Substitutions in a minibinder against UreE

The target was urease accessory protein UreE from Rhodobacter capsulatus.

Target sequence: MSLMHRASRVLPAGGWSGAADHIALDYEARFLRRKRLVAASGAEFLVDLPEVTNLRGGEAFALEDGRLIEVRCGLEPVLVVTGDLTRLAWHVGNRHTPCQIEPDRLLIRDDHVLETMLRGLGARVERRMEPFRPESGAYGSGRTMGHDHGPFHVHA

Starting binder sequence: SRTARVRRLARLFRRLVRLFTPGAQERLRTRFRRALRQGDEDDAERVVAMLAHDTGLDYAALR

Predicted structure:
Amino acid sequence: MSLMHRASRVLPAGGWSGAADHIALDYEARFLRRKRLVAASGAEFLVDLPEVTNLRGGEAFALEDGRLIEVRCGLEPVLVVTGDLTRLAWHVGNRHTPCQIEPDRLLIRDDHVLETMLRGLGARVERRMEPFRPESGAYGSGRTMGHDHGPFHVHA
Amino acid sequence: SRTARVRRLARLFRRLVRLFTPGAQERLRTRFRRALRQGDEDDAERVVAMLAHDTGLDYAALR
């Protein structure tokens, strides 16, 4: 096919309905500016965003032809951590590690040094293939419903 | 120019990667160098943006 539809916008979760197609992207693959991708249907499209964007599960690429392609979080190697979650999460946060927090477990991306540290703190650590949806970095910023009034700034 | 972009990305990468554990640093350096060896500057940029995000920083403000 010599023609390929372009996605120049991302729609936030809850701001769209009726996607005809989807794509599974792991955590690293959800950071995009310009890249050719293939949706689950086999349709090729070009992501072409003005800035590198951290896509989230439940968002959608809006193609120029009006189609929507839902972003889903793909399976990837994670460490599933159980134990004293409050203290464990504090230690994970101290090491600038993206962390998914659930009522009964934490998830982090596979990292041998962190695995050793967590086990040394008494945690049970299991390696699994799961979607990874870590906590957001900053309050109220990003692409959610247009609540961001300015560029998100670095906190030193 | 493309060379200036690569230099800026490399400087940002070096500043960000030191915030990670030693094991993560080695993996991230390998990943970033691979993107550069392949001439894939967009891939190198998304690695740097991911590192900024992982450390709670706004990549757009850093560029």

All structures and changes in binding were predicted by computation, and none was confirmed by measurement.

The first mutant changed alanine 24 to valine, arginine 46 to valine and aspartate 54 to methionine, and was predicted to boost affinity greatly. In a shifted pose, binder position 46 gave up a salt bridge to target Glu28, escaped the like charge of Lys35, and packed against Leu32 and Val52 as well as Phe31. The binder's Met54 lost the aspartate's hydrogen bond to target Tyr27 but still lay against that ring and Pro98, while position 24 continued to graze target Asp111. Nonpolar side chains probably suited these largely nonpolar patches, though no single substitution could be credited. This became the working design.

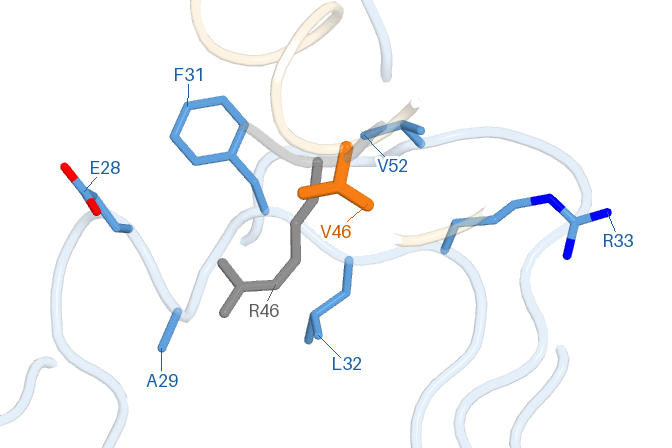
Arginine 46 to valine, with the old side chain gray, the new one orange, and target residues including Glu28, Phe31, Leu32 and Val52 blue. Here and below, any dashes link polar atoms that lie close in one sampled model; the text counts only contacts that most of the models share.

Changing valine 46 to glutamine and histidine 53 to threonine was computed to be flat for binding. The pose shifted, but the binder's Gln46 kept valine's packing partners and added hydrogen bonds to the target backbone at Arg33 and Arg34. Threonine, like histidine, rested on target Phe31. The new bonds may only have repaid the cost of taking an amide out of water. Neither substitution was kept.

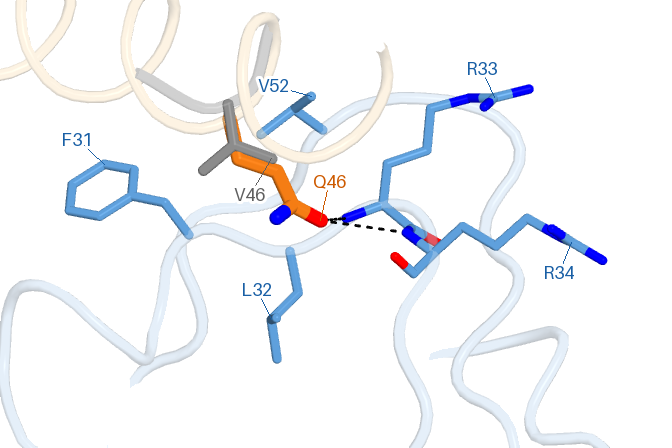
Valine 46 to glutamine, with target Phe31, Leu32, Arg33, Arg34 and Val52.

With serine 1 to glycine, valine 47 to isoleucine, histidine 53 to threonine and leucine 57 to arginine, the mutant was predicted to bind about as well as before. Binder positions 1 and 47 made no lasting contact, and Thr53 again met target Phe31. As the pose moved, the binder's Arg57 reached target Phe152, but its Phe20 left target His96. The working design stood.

========

TASK STATEMENT ::
Return the material word for word, images omitted.

RESPONSE TO THIS EXERCISE ::
Substitutions in a minibinder against UreE

The target was urease accessory protein UreE from Rhodobacter capsulatus.

Target sequence: MSLMHRASRVLPAGGWSGAADHIALDYEARFLRRKRLVAASGAEFLVDLPEVTNLRGGEAFALEDGRLIEVRCGLEPVLVVTGDLTRLAWHVGNRHTPCQIEPDRLLIRDDHVLETMLRGLGARVERRMEPFRPESGAYGSGRTMGHDHGPFHVHA

Starting binder sequence: SRTARVRRLARLFRRLVRLFTPGAQERLRTRFRRALRQGDEDDAERVVAMLAHDTGLDYAALR

Predicted structure:
Amino acid sequence: MSLMHRASRVLPAGGWSGAADHIALDYEARFLRRKRLVAASGAEFLVDLPEVTNLRGGEAFALEDGRLIEVRCGLEPVLVVTGDLTRLAWHVGNRHTPCQIEPDRLLIRDDHVLETMLRGLGARVERRMEPFRPESGAYGSGRTMGHDHGPFHVHA
Amino acid sequence: SRTARVRRLARLFRRLVRLFTPGAQERLRTRFRRALRQGDEDDAERVVAMLAHDTGLDYAALR
């Protein structure tokens, strides 16, 4: 096919309905500016965003032809951590590690040094293939419903 | 120019990667160098943006 539809916008979760197609992207693959991708249907499209964007599960690429392609979080190697979650999460946060927090477990991306540290703190650590949806970095910023009034700034 | 972009990305990468554990640093350096060896500057940029995000920083403000 010599023609390929372009996605120049991302729609936030809850701001769209009726996607005809989807794509599974792991955590690293959800950071995009310009890249050719293939949706689950086999349709090729070009992501072409003005800035590198951290896509989230439940968002959608809006193609120029009006189609929507839902972003889903793909399976990837994670460490599933159980134990004293409050203290464990504090230690994970101290090491600038993206962390998914659930009522009964934490998830982090596979990292041998962190695995050793967590086990040394008494945690049970299991390696699994799961979607990874870590906590957001900053309050109220990003692409959610247009609540961001300015560029998100670095906190030193 | 493309060379200036690569230099800026490399400087940002070096500043960000030191915030990670030693094991993560080695993996991230390998990943970033691979993107550069392949001439894939967009891939190198998304690695740097991911590192900024992982450390709670706004990549757009850093560029």

All structures and changes in binding were predicted by computation, and none was confirmed by measurement.

The first mutant changed alanine 24 to valine, arginine 46 to valine and aspartate 54 to methionine, and was predicted to boost affinity greatly. In a shifted pose, binder position 46 gave up a salt bridge to target Glu28, escaped the like charge of Lys35, and packed against Leu32 and Val52 as well as Phe31. The binder's Met54 lost the aspartate's hydrogen bond to target Tyr27 but still lay against that ring and Pro98, while position 24 continued to graze target Asp111. Nonpolar side chains probably suited these largely nonpolar patches, though no single substitution could be credited. This became the working design.

Arginine 46 to valine, with the old side chain gray, the new one orange, and target residues including Glu28, Phe31, Leu32 and Val52 blue. Here and below, any dashes link polar atoms that lie close in one sampled model; the text counts only contacts that most of the models share.

Changing valine 46 to glutamine and histidine 53 to threonine was computed to be flat for binding. The pose shifted, but the binder's Gln46 kept valine's packing partners and added hydrogen bonds to the target backbone at Arg33 and Arg34. Threonine, like histidine, rested on target Phe31. The new bonds may only have repaid the cost of taking an amide out of water. Neither substitution was kept.

Valine 46 to glutamine, with target Phe31, Leu32, Arg33, Arg34 and Val52.

With serine 1 to glycine, valine 47 to isoleucine, histidine 53 to threonine and leucine 57 to arginine, the mutant was predicted to bind about as well as before. Binder positions 1 and 47 made no lasting contact, and Thr53 again met target Phe31. As the pose moved, the binder's Arg57 reached target Phe152, but its Phe20 left target His96. The working design stood.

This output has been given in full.